Зелда, с мальчиком на руках, ушла в полутемную комнату и стала шагать из угла в угол. Слова свекрови ранили ее в самое сердце. И в то же время жалко было ее оставлять одну. Еле дышит, что с нее взять? Но как же быть? Как оставить старого, слабого человека, а самой с детьми уехать? Или остаться всей семьей, а там будь что будет… Прямо голова кругом… И так хватает забот с тех пор, как Шефтл ушел на войну, а тут еще это… Присев на жесткую кушетку, Зелда уложила мальчика в колыбель и стала качать, легонько толкая ее рукой.
«Как быть? Что делать?» — неотвязно стучало в голове.
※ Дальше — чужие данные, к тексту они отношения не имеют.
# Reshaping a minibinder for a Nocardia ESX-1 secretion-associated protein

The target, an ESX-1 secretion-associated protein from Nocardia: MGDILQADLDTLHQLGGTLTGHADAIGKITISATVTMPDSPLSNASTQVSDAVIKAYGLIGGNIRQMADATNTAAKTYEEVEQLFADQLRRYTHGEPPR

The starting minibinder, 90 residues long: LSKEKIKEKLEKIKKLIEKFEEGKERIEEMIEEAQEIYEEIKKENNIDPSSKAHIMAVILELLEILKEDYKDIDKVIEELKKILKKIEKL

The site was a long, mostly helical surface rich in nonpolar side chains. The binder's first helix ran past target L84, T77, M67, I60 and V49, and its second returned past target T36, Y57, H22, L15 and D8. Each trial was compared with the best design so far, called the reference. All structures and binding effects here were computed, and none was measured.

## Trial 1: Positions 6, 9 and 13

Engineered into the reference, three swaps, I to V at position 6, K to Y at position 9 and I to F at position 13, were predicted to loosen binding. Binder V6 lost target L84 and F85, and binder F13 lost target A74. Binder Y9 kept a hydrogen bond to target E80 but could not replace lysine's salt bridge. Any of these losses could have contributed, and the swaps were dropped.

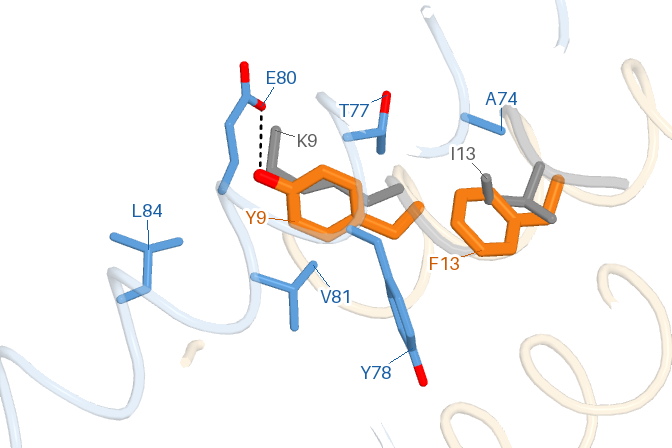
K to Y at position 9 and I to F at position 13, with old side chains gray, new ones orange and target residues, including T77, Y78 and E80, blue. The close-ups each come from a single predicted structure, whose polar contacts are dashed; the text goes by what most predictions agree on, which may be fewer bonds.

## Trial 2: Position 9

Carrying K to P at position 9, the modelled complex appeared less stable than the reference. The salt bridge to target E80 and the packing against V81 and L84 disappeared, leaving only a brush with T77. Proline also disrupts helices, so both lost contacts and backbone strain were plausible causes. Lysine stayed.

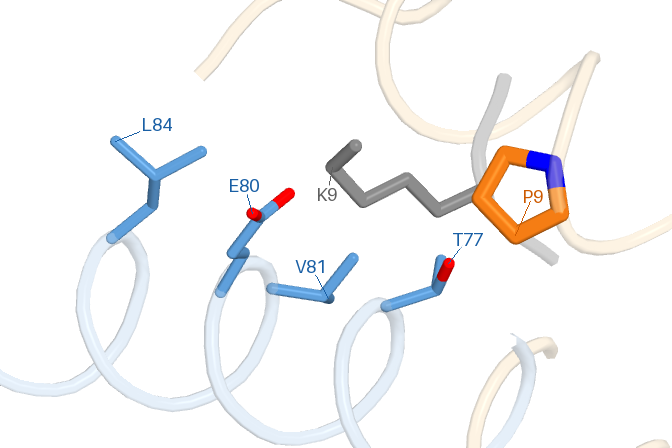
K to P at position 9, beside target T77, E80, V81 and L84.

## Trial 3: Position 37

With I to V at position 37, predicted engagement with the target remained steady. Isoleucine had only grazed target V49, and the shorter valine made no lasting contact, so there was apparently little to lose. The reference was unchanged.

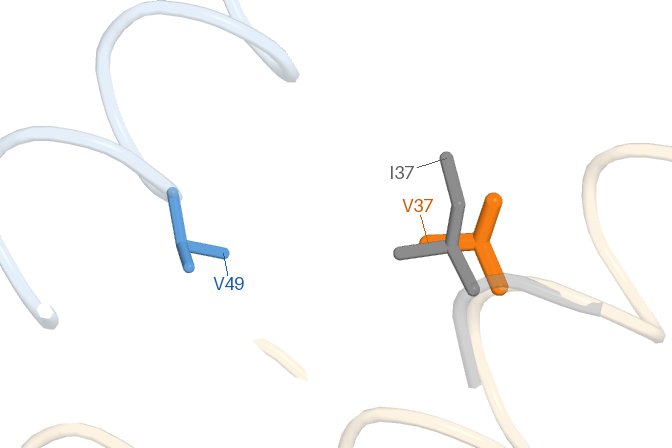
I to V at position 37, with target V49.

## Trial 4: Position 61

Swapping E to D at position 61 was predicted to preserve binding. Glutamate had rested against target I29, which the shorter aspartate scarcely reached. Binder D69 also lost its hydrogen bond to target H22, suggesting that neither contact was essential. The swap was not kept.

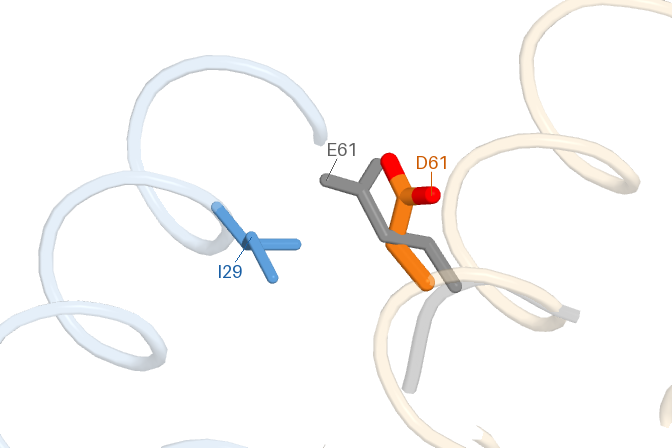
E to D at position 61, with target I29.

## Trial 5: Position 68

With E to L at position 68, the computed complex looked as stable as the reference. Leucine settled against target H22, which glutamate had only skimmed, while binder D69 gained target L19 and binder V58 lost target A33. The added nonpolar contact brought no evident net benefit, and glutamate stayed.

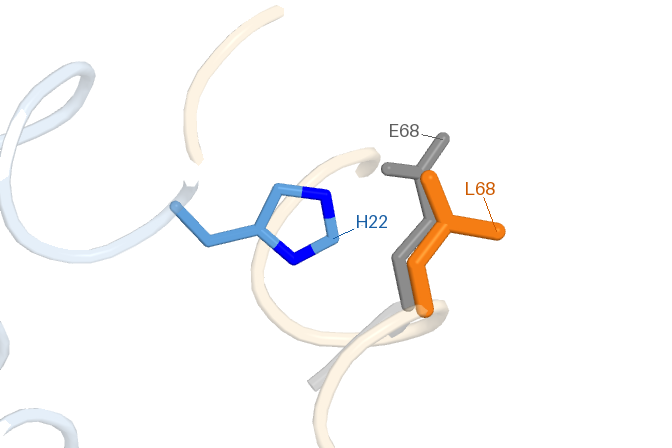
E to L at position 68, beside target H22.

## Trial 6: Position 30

И вдруг услышала отчаянный крик:
— Зелда, Зелда! Где ты, Зелда? Скорей иди сюда! Зелда вскочила и бросилась на кухню. Распахнув дверь, она увидела, что свекровь стоит у порога.
— Что случилось? Почему вы так кричите?
— Скорей, скорей! Погляди, какой пожар! — Зелда выбежала во двор.
На другом берегу ставка горели амбары с колхозным зерном, а немного выше, на косогоре, пылали две большие скирды сена. К. небу поднимался, клубясь, густой розовый дым.
— Чего ты стоишь? Спасать же надо! Скорее, беги на помощь! — накинулась на нее старуха.
— Спасать? Для кого? Для гитлеровцев, для фашистов? Ведь сами же и подожгли, нарочно… Ох-ох-ох… Вон, видите? — показала Зелда на плотину, по которой быстро шагали Хонця, Додя Бурлак и Триандалис. — Это они… Остальное тоже сейчас будут жечь.
— Боже милостивый, сами, своими руками… Жечь собственное, потом заработанное добро… Господи, лучше бы мне не дожить, — горько зарыдала свекровь.
Между тем пожар разгорался все сильней. Небо побагровело, словно тоже было объято пожаром, редкие облака пылали пламенем. Во дворах испуганно лаяли собаки. По пыльной улице тарахтели возы, нагруженные кукурузой, которую спешно свозили к ставку и сбрасывали в воду. Возницы, злобно ругаясь, гнали коней, а за возами с криком бежала босая детвора. Среди запыленных, чумазых ребятишек Зелда разглядела Эстерку и Курта. Подойдя к калитке, она окликнула их. Дети неохотно остановились, переглянулись, потом побежали к ней.